Scatter plot showing the distribution of $D_{1}$ for pretreated (○) and post-treated (▼) oral submucous fibrosis.

3.2.3.

Discriminant Analysis 3

A third discriminant analysis was carried out across normal, pretreated OSF and post-treated OSF groups. Among 12 variables, only four variables— $V_{2}$ , $V_{6}$ , $V_{8}$ , and $V_{12}$ —were retained in this analysis. Resulting canonical discriminant functions are given by

D_{3 a} = 263.934 (V_{2}) - 390.631 (V_{6}) + 10.59 (V_{8}) + 1499.009 (V_{12}) - 522.763,

D_{3 b} = 291.072 (V_{2}) - 470.908 (V_{6}) - 1.214 (V_{8}) + 1578.650 (V_{12}) - 527.741 .

Figure 6 shows the scatter plot of $D_{3 a}$ versus $D_{3 b}$ , the corresponding group centroids and the standard deviation from the group centroids.

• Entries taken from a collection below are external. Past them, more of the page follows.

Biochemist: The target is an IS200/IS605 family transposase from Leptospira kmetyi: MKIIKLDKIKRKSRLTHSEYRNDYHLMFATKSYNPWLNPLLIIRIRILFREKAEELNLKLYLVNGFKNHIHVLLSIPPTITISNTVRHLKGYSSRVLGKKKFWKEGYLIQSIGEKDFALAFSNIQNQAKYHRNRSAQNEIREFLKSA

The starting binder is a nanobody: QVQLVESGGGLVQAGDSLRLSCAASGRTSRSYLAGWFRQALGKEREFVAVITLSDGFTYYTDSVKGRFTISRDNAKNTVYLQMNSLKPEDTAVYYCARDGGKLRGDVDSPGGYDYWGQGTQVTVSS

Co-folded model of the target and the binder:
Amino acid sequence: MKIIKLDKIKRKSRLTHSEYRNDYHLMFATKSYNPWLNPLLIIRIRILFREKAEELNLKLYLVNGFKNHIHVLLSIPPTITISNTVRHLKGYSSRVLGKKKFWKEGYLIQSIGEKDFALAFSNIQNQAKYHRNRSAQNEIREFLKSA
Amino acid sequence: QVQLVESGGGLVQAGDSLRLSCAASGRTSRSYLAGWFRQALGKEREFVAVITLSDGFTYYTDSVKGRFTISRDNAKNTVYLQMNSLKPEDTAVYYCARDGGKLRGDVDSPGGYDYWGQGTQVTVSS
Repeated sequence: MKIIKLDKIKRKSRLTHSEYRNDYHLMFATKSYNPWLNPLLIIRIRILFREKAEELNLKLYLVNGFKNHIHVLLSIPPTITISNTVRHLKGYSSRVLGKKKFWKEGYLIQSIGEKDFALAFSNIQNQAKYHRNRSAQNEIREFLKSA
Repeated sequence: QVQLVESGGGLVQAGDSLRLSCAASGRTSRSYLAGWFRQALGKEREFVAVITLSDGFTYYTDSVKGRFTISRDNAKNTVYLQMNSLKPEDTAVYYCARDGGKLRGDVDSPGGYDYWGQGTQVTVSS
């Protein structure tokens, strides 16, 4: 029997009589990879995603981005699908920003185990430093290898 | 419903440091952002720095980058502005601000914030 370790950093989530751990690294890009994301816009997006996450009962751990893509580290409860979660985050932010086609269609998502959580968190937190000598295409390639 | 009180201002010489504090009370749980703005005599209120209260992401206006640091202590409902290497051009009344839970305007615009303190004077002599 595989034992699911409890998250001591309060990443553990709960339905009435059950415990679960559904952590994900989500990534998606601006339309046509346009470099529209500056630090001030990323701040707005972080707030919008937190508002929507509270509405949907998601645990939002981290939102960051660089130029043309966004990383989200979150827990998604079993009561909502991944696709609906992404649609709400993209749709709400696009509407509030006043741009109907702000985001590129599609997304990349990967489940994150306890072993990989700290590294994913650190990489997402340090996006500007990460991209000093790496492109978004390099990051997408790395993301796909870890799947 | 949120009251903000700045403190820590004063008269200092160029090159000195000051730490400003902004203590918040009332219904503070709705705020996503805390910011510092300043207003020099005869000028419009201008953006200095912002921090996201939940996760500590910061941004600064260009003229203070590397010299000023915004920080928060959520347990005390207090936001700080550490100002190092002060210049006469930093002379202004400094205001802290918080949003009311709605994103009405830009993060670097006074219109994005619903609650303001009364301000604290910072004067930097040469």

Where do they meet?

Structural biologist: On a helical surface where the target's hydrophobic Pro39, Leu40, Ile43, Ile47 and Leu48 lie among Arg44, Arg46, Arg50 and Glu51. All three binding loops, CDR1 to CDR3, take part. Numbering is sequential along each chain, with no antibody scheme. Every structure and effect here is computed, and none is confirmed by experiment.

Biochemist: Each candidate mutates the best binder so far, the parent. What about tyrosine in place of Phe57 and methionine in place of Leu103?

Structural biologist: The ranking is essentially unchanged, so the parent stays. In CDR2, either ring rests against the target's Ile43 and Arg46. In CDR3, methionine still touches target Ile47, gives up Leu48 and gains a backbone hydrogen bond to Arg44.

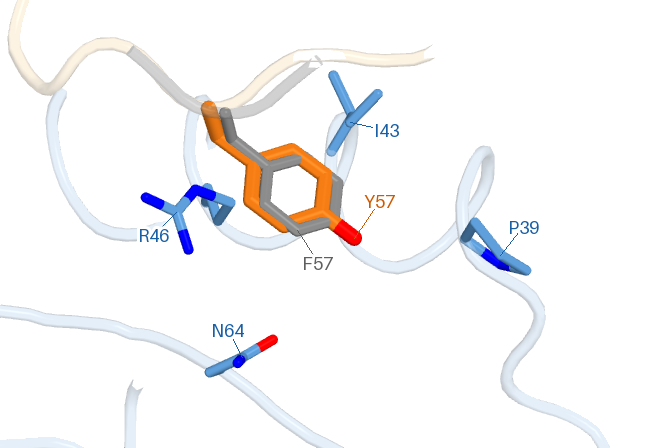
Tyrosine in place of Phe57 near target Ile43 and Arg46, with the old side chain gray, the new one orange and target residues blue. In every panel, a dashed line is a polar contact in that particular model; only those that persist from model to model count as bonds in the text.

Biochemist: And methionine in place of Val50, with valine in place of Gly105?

The classification results are shown in Table 3. From $D_{3}$ analysis, pre- and post-treated OSF, and normal mucosa were compared, and it was found that all the pretreated OSF cases showed values of $D_{3 a}$ , which is greater than zero, and the normal and post-treated OSF showed $D_{3 a}$ , which is less than zero (Fig. 6). Further, it was found that the discriminant factor $D_{3}$ for normal and post-treated cases grouped together, and they were well discriminated from the pretreated OSF cases. This clearly indicates that there is a significant change in the oral cavity due to treatment.

Fig. 6

Scatter plot showing the distribution of $D_{3}$ versus $D_{4}$ for normal, pretreated, and post-treated oral submucous fibrosis.